● **Your goal**:
The records below are to be restated word for word, with their images omitted.

● **Extracted information**:

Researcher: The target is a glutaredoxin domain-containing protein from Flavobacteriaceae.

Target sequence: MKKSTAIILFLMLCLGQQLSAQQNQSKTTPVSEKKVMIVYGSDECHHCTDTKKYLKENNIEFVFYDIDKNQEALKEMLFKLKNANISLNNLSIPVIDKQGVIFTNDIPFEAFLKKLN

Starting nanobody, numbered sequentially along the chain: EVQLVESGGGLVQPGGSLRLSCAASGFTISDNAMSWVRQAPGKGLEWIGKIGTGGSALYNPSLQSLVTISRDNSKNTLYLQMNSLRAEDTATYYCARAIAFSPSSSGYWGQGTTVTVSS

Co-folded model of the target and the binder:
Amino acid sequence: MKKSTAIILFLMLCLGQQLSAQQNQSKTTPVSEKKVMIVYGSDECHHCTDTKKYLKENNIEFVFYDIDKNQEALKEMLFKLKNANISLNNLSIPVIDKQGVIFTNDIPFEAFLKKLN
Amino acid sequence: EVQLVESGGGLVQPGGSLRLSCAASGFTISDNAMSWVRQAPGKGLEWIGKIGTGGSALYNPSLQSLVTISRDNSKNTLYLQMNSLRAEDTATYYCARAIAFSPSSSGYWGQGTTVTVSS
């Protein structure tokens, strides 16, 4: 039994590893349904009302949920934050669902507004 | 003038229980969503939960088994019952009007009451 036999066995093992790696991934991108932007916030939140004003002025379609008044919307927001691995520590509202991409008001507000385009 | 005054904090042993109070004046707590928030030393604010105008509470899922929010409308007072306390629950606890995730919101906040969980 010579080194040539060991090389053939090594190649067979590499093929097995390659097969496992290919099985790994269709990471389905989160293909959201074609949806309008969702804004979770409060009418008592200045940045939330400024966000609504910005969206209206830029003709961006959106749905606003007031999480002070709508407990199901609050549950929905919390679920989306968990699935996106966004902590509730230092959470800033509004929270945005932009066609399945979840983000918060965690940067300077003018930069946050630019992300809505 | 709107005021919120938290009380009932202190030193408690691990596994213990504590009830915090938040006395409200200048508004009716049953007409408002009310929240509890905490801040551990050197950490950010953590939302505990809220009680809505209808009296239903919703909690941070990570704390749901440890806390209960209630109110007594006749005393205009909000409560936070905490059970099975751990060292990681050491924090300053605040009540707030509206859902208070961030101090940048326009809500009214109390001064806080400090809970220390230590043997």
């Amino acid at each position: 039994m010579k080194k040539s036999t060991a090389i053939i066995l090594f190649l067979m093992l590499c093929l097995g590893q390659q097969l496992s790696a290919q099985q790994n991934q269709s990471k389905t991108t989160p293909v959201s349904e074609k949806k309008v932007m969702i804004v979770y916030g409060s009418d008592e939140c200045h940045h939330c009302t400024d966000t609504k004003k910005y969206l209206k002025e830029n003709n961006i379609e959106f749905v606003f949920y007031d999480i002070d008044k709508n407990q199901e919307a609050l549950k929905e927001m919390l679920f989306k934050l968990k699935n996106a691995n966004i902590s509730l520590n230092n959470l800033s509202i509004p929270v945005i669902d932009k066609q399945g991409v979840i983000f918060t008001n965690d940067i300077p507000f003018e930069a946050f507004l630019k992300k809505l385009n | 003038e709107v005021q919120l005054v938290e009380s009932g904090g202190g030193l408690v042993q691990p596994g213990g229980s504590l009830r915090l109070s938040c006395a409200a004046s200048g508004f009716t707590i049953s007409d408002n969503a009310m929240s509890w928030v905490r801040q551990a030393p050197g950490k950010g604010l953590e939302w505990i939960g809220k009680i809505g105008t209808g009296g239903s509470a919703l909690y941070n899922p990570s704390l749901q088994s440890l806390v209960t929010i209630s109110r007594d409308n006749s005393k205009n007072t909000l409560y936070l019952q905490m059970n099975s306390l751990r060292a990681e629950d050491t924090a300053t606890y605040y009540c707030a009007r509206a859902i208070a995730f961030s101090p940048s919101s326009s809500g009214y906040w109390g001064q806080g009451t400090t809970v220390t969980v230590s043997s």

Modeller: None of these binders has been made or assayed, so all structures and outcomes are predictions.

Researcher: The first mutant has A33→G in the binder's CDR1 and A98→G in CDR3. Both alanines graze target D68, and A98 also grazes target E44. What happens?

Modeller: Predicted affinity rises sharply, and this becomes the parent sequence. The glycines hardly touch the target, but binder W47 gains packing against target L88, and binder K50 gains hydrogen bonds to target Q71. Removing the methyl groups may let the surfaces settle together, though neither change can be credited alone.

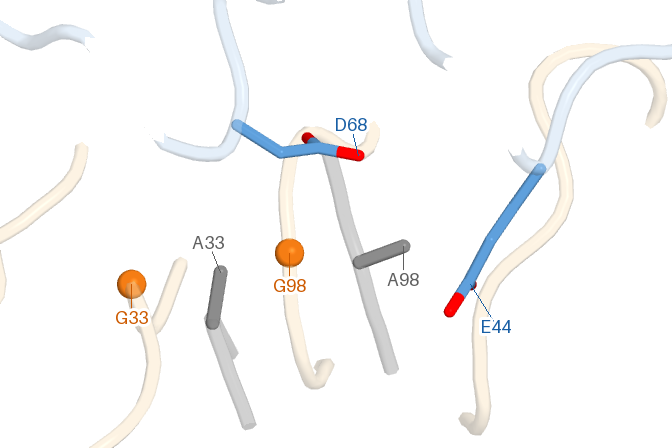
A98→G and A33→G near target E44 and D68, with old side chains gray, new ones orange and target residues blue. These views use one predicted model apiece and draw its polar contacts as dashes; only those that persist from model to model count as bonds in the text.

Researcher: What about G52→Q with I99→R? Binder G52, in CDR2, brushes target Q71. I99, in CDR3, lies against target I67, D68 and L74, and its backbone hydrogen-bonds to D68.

● **Answer space**:
Researcher: The target is a glutaredoxin domain-containing protein from Flavobacteriaceae.

Target sequence: MKKSTAIILFLMLCLGQQLSAQQNQSKTTPVSEKKVMIVYGSDECHHCTDTKKYLKENNIEFVFYDIDKNQEALKEMLFKLKNANISLNNLSIPVIDKQGVIFTNDIPFEAFLKKLN

Starting nanobody, numbered sequentially along the chain: EVQLVESGGGLVQPGGSLRLSCAASGFTISDNAMSWVRQAPGKGLEWIGKIGTGGSALYNPSLQSLVTISRDNSKNTLYLQMNSLRAEDTATYYCARAIAFSPSSSGYWGQGTTVTVSS

Co-folded model of the target and the binder:
Amino acid sequence: MKKSTAIILFLMLCLGQQLSAQQNQSKTTPVSEKKVMIVYGSDECHHCTDTKKYLKENNIEFVFYDIDKNQEALKEMLFKLKNANISLNNLSIPVIDKQGVIFTNDIPFEAFLKKLN
Amino acid sequence: EVQLVESGGGLVQPGGSLRLSCAASGFTISDNAMSWVRQAPGKGLEWIGKIGTGGSALYNPSLQSLVTISRDNSKNTLYLQMNSLRAEDTATYYCARAIAFSPSSSGYWGQGTTVTVSS
């Protein structure tokens, strides 16, 4: 039994590893349904009302949920934050669902507004 | 003038229980969503939960088994019952009007009451 036999066995093992790696991934991108932007916030939140004003002025379609008044919307927001691995520590509202991409008001507000385009 | 005054904090042993109070004046707590928030030393604010105008509470899922929010409308007072306390629950606890995730919101906040969980 010579080194040539060991090389053939090594190649067979590499093929097995390659097969496992290919099985790994269709990471389905989160293909959201074609949806309008969702804004979770409060009418008592200045940045939330400024966000609504910005969206209206830029003709961006959106749905606003007031999480002070709508407990199901609050549950929905919390679920989306968990699935996106966004902590509730230092959470800033509004929270945005932009066609399945979840983000918060965690940067300077003018930069946050630019992300809505 | 709107005021919120938290009380009932202190030193408690691990596994213990504590009830915090938040006395409200200048508004009716049953007409408002009310929240509890905490801040551990050197950490950010953590939302505990809220009680809505209808009296239903919703909690941070990570704390749901440890806390209960209630109110007594006749005393205009909000409560936070905490059970099975751990060292990681050491924090300053605040009540707030509206859902208070961030101090940048326009809500009214109390001064806080400090809970220390230590043997």
């Amino acid at each position: 039994m010579k080194k040539s036999t060991a090389i053939i066995l090594f190649l067979m093992l590499c093929l097995g590893q390659q097969l496992s790696a290919q099985q790994n991934q269709s990471k389905t991108t989160p293909v959201s349904e074609k949806k309008v932007m969702i804004v979770y916030g409060s009418d008592e939140c200045h940045h939330c009302t400024d966000t609504k004003k910005y969206l209206k002025e830029n003709n961006i379609e959106f749905v606003f949920y007031d999480i002070d008044k709508n407990q199901e919307a609050l549950k929905e927001m919390l679920f989306k934050l968990k699935n996106a691995n966004i902590s509730l520590n230092n959470l800033s509202i509004p929270v945005i669902d932009k066609q399945g991409v979840i983000f918060t008001n965690d940067i300077p507000f003018e930069a946050f507004l630019k992300k809505l385009n | 003038e709107v005021q919120l005054v938290e009380s009932g904090g202190g030193l408690v042993q691990p596994g213990g229980s504590l009830r915090l109070s938040c006395a409200a004046s200048g508004f009716t707590i049953s007409d408002n969503a009310m929240s509890w928030v905490r801040q551990a030393p050197g950490k950010g604010l953590e939302w505990i939960g809220k009680i809505g105008t209808g009296g239903s509470a919703l909690y941070n899922p990570s704390l749901q088994s440890l806390v209960t929010i209630s109110r007594d409308n006749s005393k205009n007072t909000l409560y936070l019952q905490m059970n099975s306390l751990r060292a990681e629950d050491t924090a300053t606890y605040y009540c707030a009007r509206a859902i208070a995730f961030s101090p940048s919101s326009s809500g009214y906040w109390g001064q806080g009451t400090t809970v220390t969980v230590s043997s």

Modeller: None of these binders has been made or assayed, so all structures and outcomes are predictions.

Researcher: The first mutant has A33→G in the binder's CDR1 and A98→G in CDR3. Both alanines graze target D68, and A98 also grazes target E44. What happens?

Modeller: Predicted affinity rises sharply, and this becomes the parent sequence. The glycines hardly touch the target, but binder W47 gains packing against target L88, and binder K50 gains hydrogen bonds to target Q71. Removing the methyl groups may let the surfaces settle together, though neither change can be credited alone.

A98→G and A33→G near target E44 and D68, with old side chains gray, new ones orange and target residues blue. These views use one predicted model apiece and draw its polar contacts as dashes; only those that persist from model to model count as bonds in the text.

Researcher: What about G52→Q with I99→R? Binder G52, in CDR2, brushes target Q71. I99, in CDR3, lies against target I67, D68 and L74, and its backbone hydrogen-bonds to D68.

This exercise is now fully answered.